* Work required:
Scan the entries for lines with the word "that" and copy those lines.

* Data:

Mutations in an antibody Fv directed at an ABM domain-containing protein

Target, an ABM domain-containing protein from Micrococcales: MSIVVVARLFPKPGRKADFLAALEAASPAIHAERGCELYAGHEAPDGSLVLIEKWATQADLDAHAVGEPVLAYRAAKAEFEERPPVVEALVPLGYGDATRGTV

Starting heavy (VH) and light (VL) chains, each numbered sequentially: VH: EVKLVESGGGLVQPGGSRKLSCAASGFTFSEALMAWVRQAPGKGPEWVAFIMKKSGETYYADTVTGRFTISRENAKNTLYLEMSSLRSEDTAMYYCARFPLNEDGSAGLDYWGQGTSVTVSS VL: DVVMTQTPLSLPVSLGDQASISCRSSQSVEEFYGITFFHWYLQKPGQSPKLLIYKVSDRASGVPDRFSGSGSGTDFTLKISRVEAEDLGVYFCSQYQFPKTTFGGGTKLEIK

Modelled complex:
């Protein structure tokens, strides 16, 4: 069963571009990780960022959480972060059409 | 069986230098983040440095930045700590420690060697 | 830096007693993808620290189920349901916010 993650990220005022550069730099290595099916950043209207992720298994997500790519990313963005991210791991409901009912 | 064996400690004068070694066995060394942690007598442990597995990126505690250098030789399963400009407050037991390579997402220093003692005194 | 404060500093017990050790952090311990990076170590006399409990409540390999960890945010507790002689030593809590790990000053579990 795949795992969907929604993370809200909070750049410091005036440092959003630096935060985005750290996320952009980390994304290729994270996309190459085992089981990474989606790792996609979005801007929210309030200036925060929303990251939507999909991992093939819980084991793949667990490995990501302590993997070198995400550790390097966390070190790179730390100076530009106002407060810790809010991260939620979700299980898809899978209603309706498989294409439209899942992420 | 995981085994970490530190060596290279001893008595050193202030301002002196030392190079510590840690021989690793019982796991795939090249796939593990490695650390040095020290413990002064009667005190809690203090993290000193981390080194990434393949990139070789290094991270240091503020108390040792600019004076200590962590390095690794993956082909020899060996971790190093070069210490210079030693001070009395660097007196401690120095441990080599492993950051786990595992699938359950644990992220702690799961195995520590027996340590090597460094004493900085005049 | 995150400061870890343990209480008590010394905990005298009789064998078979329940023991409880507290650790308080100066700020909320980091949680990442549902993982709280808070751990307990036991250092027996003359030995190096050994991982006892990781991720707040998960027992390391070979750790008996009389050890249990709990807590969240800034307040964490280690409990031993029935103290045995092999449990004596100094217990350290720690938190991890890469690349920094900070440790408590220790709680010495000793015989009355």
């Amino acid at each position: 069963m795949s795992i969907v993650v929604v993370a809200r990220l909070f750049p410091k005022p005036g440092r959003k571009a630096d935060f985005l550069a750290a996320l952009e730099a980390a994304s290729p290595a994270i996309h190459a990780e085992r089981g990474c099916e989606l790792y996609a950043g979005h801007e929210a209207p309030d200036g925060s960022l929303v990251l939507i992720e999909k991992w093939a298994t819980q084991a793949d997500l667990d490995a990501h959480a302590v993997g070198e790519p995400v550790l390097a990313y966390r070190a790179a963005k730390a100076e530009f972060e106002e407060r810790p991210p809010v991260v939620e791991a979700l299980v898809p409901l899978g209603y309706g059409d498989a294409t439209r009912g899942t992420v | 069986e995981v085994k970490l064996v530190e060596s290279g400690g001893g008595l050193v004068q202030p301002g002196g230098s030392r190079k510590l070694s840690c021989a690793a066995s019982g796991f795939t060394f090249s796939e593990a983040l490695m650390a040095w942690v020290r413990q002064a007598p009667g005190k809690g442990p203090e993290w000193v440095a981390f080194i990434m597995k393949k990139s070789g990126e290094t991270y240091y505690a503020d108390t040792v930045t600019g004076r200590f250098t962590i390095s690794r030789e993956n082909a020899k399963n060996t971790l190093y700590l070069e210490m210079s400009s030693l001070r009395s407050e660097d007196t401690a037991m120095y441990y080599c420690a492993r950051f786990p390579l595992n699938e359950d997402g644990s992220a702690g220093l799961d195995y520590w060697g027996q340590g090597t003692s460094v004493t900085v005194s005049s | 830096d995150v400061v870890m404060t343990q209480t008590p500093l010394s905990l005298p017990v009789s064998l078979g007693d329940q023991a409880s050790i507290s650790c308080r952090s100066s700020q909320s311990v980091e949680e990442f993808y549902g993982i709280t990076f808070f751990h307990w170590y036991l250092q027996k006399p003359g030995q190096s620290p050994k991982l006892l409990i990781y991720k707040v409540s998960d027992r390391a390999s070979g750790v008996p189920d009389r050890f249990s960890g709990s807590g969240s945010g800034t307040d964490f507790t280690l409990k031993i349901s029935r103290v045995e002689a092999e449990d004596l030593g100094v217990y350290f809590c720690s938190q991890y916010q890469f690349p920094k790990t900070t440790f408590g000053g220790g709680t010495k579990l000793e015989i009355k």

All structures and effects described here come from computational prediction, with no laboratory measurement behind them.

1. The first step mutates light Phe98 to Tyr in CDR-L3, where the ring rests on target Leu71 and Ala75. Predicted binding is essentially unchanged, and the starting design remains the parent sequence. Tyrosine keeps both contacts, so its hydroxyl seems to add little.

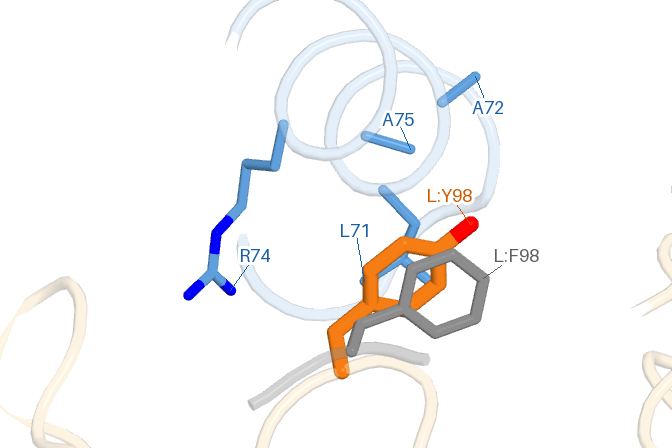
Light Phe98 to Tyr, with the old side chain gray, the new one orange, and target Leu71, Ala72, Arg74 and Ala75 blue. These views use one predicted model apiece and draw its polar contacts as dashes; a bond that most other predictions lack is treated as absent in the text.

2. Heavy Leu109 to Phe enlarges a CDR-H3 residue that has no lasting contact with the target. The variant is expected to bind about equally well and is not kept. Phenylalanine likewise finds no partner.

* Response area:
Light Phe98 to Tyr, with the old side chain gray, the new one orange, and target Leu71, Ala72, Arg74 and Ala75 blue. These views use one predicted model apiece and draw its polar contacts as dashes; a bond that most other predictions lack is treated as absent in the text.
2. Heavy Leu109 to Phe enlarges a CDR-H3 residue that has no lasting contact with the target. The variant is expected to bind about equally well and is not kept. Phenylalanine likewise finds no partner.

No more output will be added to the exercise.